As this is an exploratory study, previous data, which could be used to calculate group sizes, are rare. The required sample size (n = 15 animals in LPS groups, n = 10 in the vehicle group) was determined based on the assumption that a change of 20% in the analyzed criteria would be relevant. The probability of type I error was set to a = 0.05, and the standard statistical power was set to 1 − b = 0.8 (80%), resulting in b = 0.2 (probability of type II error). A larger amount of animals was used in the LPS groups due to the natural range of inflammatory response, which was not to be expected in the vehicle group.

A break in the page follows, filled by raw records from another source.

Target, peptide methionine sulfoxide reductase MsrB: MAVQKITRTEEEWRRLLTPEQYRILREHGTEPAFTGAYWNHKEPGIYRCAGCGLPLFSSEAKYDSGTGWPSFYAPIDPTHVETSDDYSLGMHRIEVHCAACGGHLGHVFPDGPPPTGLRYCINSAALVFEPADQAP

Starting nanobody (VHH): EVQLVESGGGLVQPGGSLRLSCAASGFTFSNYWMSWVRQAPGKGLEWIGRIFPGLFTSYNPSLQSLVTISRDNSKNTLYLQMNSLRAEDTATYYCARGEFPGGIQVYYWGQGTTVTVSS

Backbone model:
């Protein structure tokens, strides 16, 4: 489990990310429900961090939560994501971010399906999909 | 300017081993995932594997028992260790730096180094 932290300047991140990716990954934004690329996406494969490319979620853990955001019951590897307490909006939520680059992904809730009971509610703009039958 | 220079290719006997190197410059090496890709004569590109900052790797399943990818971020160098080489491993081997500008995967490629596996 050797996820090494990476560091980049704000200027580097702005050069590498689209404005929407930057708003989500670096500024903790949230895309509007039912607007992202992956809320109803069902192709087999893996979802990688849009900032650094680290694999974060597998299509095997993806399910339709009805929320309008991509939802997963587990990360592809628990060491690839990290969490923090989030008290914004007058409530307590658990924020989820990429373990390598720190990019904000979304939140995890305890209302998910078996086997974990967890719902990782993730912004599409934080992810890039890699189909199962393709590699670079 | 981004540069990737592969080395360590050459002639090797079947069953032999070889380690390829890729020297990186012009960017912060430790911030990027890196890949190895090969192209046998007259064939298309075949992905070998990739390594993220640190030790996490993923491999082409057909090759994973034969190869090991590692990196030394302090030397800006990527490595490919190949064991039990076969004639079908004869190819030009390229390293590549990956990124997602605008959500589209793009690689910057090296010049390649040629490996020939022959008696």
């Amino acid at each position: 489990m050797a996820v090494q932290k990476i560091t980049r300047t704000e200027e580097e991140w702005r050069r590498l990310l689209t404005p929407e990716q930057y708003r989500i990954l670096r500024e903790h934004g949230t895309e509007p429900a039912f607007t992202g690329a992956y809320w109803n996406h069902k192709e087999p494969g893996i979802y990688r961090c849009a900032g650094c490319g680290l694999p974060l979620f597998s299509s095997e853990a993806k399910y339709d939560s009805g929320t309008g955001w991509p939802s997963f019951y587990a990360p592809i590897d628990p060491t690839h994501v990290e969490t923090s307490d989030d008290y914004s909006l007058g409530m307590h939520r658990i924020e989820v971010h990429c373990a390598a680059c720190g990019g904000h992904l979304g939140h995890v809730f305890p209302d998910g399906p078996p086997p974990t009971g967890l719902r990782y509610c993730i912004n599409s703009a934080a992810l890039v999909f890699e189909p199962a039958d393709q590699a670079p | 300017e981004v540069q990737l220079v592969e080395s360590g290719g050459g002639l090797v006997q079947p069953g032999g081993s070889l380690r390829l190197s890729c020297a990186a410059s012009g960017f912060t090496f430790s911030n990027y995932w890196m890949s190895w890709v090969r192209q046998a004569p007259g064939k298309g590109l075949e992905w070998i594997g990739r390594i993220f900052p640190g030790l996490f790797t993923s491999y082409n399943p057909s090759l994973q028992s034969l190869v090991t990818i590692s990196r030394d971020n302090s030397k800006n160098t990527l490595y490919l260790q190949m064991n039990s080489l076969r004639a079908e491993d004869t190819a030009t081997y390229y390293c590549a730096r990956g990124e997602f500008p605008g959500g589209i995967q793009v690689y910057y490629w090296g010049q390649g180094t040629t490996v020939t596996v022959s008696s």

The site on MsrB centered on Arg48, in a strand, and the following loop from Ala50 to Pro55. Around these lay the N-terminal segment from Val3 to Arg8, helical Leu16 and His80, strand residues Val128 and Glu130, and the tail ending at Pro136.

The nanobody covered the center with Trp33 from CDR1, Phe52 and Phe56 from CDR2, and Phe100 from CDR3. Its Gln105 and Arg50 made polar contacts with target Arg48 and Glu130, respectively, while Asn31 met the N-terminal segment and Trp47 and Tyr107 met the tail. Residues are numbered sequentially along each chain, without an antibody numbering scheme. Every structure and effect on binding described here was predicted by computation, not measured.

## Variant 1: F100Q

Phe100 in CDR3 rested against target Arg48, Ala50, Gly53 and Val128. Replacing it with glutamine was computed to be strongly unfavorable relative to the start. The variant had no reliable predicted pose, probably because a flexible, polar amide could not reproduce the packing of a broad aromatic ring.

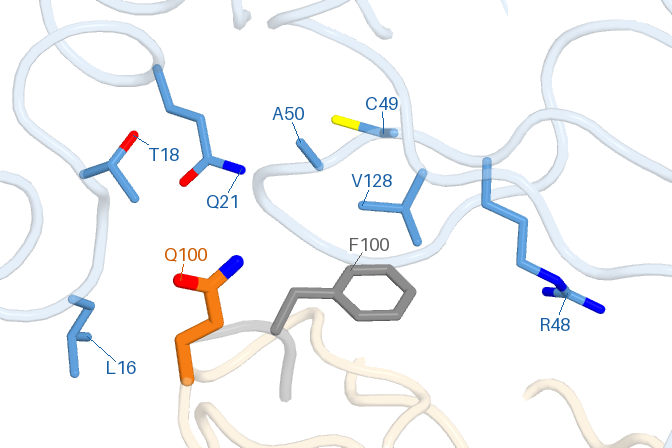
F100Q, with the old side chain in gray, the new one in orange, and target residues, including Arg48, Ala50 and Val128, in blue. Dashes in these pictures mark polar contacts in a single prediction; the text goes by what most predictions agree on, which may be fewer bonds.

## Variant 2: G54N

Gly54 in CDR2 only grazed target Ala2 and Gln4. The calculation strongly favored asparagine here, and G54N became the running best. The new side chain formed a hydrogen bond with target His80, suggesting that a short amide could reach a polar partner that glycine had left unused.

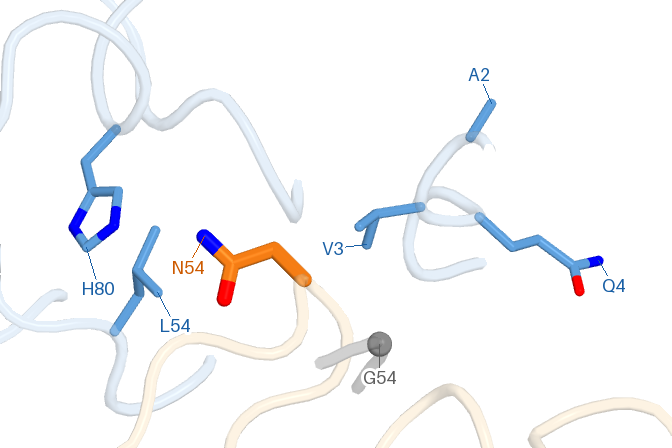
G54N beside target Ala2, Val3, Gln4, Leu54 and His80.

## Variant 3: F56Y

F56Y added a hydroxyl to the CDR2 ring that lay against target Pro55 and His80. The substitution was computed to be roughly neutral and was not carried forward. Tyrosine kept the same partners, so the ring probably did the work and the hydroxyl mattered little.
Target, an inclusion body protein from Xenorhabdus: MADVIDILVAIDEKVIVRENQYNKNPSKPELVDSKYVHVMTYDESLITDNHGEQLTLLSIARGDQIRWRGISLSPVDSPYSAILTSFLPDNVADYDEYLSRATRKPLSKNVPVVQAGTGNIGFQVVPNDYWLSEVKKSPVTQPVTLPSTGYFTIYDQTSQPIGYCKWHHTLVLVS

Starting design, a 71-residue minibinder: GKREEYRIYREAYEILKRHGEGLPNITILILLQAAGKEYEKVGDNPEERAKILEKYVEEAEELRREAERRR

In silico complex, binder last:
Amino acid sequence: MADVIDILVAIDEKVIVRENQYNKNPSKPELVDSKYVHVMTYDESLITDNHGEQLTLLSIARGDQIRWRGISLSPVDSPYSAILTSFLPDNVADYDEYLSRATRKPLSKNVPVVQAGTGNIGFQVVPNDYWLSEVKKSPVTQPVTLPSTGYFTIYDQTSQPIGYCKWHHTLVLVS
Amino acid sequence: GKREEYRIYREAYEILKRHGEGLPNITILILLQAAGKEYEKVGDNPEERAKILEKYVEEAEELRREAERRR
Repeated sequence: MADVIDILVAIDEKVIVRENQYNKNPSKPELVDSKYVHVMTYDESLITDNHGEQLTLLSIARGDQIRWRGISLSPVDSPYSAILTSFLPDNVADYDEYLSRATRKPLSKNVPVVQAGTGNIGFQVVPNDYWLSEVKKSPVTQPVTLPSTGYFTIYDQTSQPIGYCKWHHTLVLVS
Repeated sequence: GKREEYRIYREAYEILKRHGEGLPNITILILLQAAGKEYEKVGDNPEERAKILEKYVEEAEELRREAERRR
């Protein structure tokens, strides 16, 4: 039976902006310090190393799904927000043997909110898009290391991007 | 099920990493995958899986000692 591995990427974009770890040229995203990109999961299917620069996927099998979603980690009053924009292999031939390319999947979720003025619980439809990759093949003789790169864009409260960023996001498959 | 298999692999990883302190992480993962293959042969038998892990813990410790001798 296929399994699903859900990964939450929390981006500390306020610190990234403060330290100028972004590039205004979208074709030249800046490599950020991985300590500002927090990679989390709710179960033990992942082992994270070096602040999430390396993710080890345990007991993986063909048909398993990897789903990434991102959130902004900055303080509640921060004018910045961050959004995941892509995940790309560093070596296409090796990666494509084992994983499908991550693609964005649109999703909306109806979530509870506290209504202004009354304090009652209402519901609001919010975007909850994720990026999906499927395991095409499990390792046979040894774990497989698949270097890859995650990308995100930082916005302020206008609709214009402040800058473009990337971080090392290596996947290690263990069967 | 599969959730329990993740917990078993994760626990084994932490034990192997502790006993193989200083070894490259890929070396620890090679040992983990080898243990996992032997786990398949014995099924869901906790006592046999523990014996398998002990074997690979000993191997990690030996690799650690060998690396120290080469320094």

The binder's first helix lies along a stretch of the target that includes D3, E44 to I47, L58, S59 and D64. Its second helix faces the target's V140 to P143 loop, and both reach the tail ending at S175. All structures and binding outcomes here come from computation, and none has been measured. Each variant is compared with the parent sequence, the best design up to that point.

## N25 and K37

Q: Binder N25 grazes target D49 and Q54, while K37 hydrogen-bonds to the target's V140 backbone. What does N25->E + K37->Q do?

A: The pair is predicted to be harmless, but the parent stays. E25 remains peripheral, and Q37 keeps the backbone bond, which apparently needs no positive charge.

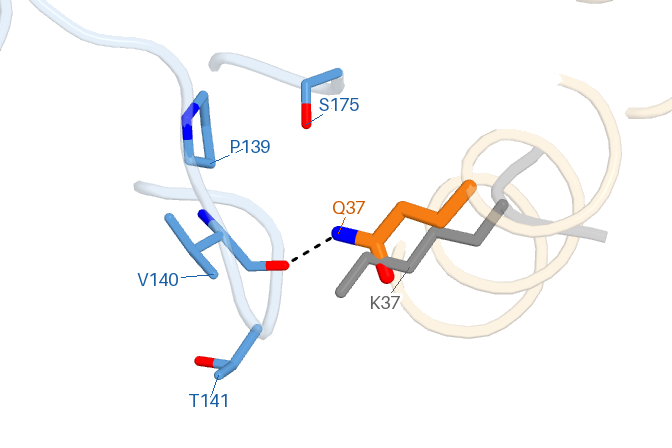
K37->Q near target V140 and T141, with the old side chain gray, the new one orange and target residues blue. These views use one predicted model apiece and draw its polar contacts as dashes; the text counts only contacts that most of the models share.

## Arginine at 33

All data were analyzed using GraphPad Prism software (version 9, GraphPad Software Inc., San Diego, CA, USA). Outliers were identified using Grubb’s test and excluded from further evaluation, and the data distribution was analyzed by the Shapiro–Wilk normality test and QQ plots. Comparative analysis of more than two groups was performed by ordinary one-way analysis of variance (ANOVA) or Kruskal–Wallis test, followed by Holm–Sidak’s or Dunn’s multiple comparison test depending on the data distribution. Parameters more often evaluated at multiple time points in specific behavioral testing and body weight measurements were calculated using two-way ANOVA followed by Holm–Sidak’s or Tukey’s multiple comparison test. Values are presented as mean ± standard error of the mean (SEM); * p < 0.05, ** p < 0.01, and *** p < 0.001.

5. Conclusions

Taken together, this study confirms a single full-body exposure to nebulized LPS as an effective inflammatory stimulus to the lung, able to cross the barriers between lung, brain, and circulating bloodstream. The specificity of this study lies in the method of application of the pro-inflammatory stimulus and the time lapse between the inflammatory responses of the particular organs, as neuroinflammation-associated gene expression in the brain started to appear 72 h after the exposure. These findings might enlighten the pathologic background of neurocognitive disorders in acute lung injury. Further work is required to explore the impact on neurocognitive function and identify potential therapeutic approaches.